■ Data for this task ■
━━━━━━━━

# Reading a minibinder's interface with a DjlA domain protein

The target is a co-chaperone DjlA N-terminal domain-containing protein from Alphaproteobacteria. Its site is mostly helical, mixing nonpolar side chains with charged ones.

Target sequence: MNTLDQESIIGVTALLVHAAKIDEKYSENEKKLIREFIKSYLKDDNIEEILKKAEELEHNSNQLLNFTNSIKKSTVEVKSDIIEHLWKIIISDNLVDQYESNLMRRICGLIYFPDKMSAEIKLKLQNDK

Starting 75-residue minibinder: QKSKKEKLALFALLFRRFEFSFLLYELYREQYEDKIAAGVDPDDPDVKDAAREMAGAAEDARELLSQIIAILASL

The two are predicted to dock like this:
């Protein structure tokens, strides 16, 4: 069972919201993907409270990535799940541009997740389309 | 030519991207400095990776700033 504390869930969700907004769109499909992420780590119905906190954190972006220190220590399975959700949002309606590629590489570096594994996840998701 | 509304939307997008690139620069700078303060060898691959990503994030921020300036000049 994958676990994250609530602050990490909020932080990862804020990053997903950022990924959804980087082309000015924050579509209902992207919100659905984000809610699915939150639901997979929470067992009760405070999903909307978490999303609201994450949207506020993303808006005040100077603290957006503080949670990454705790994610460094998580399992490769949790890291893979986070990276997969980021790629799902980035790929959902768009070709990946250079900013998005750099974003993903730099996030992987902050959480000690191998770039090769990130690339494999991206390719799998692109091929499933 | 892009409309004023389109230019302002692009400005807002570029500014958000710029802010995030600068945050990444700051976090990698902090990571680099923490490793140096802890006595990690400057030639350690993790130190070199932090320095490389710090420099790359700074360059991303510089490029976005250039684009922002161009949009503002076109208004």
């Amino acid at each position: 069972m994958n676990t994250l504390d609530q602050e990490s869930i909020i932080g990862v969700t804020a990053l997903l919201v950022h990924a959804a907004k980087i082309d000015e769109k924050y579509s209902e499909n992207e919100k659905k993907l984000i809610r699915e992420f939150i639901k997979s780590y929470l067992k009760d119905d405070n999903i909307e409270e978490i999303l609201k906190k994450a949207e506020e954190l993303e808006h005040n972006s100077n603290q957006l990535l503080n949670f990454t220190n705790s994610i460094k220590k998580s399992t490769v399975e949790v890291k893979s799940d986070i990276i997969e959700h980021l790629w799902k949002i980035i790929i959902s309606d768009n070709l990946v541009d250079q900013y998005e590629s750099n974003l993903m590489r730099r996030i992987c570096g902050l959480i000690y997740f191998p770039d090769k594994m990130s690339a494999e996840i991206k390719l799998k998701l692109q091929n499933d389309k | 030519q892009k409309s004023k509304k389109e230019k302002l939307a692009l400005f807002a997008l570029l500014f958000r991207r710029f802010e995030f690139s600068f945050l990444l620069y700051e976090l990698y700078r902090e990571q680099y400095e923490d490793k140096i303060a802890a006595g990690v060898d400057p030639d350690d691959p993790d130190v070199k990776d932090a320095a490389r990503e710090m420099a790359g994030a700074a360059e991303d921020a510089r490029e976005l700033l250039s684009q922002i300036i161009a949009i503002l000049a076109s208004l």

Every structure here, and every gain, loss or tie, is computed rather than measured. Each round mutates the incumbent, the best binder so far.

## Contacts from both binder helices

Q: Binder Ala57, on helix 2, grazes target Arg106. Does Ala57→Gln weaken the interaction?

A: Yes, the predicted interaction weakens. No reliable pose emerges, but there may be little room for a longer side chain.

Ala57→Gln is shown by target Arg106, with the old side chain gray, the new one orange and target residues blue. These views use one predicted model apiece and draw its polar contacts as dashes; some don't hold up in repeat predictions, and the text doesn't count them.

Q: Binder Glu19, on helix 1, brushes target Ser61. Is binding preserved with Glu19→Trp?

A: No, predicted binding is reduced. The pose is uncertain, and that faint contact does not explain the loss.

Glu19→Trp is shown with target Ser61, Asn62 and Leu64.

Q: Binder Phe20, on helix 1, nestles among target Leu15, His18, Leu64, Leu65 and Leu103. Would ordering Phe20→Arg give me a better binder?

━━━━━━━━

■ Task ■
Give the exact lines, and only those, from the line containing "Q: Binder Glu19, on" through the line containing "Glu19→Trp is shown" in the entries above.

■ Result of this exercise ■
Q: Binder Glu19, on helix 1, brushes target Ser61. Is binding preserved with Glu19→Trp?

A: No, predicted binding is reduced. The pose is uncertain, and that faint contact does not explain the loss.

Glu19→Trp is shown with target Ser61, Asn62 and Leu64.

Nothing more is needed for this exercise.